_Stored dataset items_:

------------------------------------------------------------------------

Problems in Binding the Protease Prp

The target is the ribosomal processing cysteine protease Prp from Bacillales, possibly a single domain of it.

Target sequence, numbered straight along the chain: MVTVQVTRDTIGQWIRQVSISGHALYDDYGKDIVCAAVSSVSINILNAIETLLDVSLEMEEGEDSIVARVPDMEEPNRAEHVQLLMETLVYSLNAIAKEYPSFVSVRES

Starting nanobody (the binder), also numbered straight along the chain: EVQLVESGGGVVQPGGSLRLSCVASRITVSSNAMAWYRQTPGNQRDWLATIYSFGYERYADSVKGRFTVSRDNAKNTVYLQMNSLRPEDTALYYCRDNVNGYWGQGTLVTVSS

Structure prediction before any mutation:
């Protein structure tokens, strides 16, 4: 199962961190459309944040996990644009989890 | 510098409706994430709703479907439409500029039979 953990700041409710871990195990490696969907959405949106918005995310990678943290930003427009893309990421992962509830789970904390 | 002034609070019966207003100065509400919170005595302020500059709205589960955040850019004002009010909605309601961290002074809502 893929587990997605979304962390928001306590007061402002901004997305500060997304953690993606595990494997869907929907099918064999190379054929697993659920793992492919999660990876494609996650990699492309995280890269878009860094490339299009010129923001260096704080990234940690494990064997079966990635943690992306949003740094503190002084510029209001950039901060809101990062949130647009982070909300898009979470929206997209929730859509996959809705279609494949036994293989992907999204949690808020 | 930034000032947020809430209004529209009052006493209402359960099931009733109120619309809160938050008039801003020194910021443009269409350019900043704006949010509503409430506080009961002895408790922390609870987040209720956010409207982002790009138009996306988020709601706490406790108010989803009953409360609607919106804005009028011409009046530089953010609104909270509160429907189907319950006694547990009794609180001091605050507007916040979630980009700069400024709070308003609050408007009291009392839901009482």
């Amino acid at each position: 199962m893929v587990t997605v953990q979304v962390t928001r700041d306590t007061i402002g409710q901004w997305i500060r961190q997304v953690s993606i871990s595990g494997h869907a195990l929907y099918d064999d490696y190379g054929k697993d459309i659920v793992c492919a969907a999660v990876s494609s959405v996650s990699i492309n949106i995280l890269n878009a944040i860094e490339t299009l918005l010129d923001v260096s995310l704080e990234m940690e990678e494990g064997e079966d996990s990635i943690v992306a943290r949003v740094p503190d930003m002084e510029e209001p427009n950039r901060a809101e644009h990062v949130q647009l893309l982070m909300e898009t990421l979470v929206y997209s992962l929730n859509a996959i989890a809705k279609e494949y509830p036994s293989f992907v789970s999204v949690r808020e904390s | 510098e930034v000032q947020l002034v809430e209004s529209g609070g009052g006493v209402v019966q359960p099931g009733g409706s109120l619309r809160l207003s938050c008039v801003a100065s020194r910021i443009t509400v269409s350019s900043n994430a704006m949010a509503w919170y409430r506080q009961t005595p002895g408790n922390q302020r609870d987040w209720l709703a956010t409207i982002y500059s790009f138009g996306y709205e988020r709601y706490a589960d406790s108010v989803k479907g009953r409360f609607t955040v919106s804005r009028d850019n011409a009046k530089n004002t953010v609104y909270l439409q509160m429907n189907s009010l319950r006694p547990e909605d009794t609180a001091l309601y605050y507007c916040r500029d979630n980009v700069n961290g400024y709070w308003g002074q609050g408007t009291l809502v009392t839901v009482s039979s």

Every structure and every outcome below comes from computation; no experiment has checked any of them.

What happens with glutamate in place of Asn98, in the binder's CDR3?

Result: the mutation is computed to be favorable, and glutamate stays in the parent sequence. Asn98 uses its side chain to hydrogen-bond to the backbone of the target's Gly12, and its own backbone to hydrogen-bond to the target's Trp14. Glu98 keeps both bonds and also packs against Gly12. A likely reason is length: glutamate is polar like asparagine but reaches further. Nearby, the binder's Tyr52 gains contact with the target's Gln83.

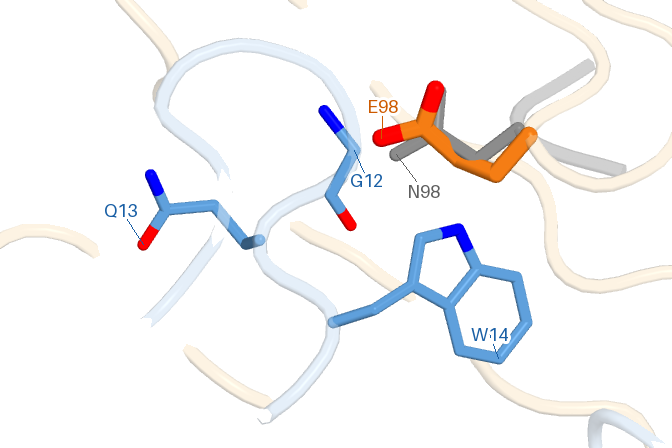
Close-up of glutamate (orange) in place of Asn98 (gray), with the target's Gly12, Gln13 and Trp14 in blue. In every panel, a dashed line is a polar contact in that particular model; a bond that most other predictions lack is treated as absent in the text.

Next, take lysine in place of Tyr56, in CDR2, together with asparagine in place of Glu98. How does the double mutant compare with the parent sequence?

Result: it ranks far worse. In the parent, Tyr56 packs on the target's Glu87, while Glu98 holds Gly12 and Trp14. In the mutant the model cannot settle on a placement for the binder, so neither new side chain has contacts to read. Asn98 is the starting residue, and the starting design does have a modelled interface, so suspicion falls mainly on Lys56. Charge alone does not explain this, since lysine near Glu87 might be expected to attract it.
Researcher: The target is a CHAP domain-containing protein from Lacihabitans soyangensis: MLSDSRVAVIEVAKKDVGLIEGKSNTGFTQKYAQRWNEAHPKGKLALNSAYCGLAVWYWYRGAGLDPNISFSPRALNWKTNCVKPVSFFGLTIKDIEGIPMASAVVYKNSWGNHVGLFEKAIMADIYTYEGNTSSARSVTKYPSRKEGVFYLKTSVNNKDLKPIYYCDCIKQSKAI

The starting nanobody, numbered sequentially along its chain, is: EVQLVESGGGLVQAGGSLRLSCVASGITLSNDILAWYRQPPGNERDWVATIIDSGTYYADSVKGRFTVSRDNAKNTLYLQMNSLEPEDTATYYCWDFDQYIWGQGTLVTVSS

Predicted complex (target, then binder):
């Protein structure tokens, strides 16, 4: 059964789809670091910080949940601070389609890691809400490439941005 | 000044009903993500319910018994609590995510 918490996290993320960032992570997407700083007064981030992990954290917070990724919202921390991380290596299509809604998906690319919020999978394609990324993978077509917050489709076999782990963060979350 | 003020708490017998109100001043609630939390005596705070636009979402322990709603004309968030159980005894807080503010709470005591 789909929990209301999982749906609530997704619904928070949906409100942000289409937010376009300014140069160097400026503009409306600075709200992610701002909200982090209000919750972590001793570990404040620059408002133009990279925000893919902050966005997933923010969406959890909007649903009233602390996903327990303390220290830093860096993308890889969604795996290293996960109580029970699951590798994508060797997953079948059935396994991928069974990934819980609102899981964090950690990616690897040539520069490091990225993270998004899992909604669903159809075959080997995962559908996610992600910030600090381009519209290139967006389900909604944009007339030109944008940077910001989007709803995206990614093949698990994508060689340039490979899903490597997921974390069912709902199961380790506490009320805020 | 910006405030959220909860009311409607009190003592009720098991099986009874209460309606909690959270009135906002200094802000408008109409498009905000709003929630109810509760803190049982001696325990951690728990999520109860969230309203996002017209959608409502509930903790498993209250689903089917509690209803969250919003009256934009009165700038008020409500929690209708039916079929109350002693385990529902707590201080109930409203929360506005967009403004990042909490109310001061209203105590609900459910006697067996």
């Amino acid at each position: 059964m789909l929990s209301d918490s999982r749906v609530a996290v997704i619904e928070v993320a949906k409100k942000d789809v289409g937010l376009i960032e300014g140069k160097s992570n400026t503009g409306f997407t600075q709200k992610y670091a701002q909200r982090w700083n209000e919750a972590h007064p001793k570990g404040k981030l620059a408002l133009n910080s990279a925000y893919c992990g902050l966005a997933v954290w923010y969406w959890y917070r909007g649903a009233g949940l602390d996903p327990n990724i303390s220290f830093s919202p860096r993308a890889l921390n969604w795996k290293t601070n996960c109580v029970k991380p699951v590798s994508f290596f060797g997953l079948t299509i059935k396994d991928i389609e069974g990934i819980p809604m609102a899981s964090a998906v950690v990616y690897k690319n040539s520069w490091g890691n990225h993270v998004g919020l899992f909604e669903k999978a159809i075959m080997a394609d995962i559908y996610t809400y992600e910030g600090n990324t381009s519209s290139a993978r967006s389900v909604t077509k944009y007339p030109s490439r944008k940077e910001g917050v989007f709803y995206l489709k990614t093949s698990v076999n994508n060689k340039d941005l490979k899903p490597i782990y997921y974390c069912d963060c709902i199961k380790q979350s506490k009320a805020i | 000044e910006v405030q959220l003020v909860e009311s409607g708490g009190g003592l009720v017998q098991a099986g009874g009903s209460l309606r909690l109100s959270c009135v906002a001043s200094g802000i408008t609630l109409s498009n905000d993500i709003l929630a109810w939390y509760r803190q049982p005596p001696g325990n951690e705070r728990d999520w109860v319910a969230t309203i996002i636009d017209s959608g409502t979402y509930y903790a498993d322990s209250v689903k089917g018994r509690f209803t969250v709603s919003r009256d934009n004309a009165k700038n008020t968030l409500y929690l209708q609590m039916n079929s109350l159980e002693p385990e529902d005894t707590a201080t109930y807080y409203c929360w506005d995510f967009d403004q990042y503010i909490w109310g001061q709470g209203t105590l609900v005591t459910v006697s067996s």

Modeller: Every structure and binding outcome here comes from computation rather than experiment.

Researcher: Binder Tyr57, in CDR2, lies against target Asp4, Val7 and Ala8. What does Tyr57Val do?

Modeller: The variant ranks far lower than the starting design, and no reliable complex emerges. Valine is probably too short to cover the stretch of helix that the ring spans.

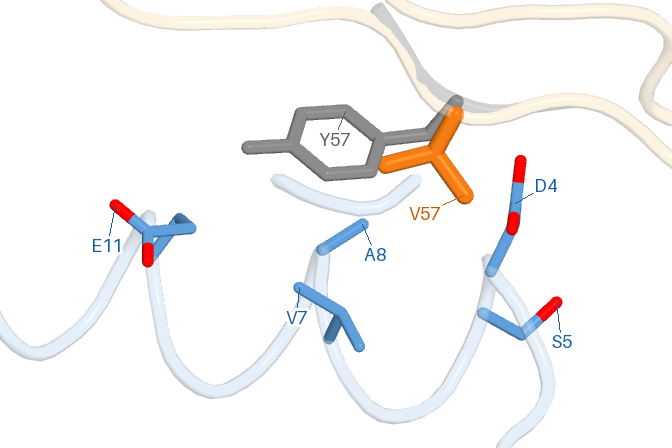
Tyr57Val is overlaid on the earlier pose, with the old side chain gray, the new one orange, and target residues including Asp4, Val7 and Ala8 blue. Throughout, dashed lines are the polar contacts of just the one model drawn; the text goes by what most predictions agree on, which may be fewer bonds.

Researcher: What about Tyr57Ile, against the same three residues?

------------------------------------------------------------------------

_EXERCISE_:
Only one stretch is wanted, so please give again exactly the lines from the start of the data through the line containing "The target is the", both ends included.

_SOLUTION FOR THIS EXERCISE_:
Problems in Binding the Protease Prp

The target is the ribosomal processing cysteine protease Prp from Bacillales, possibly a single domain of it.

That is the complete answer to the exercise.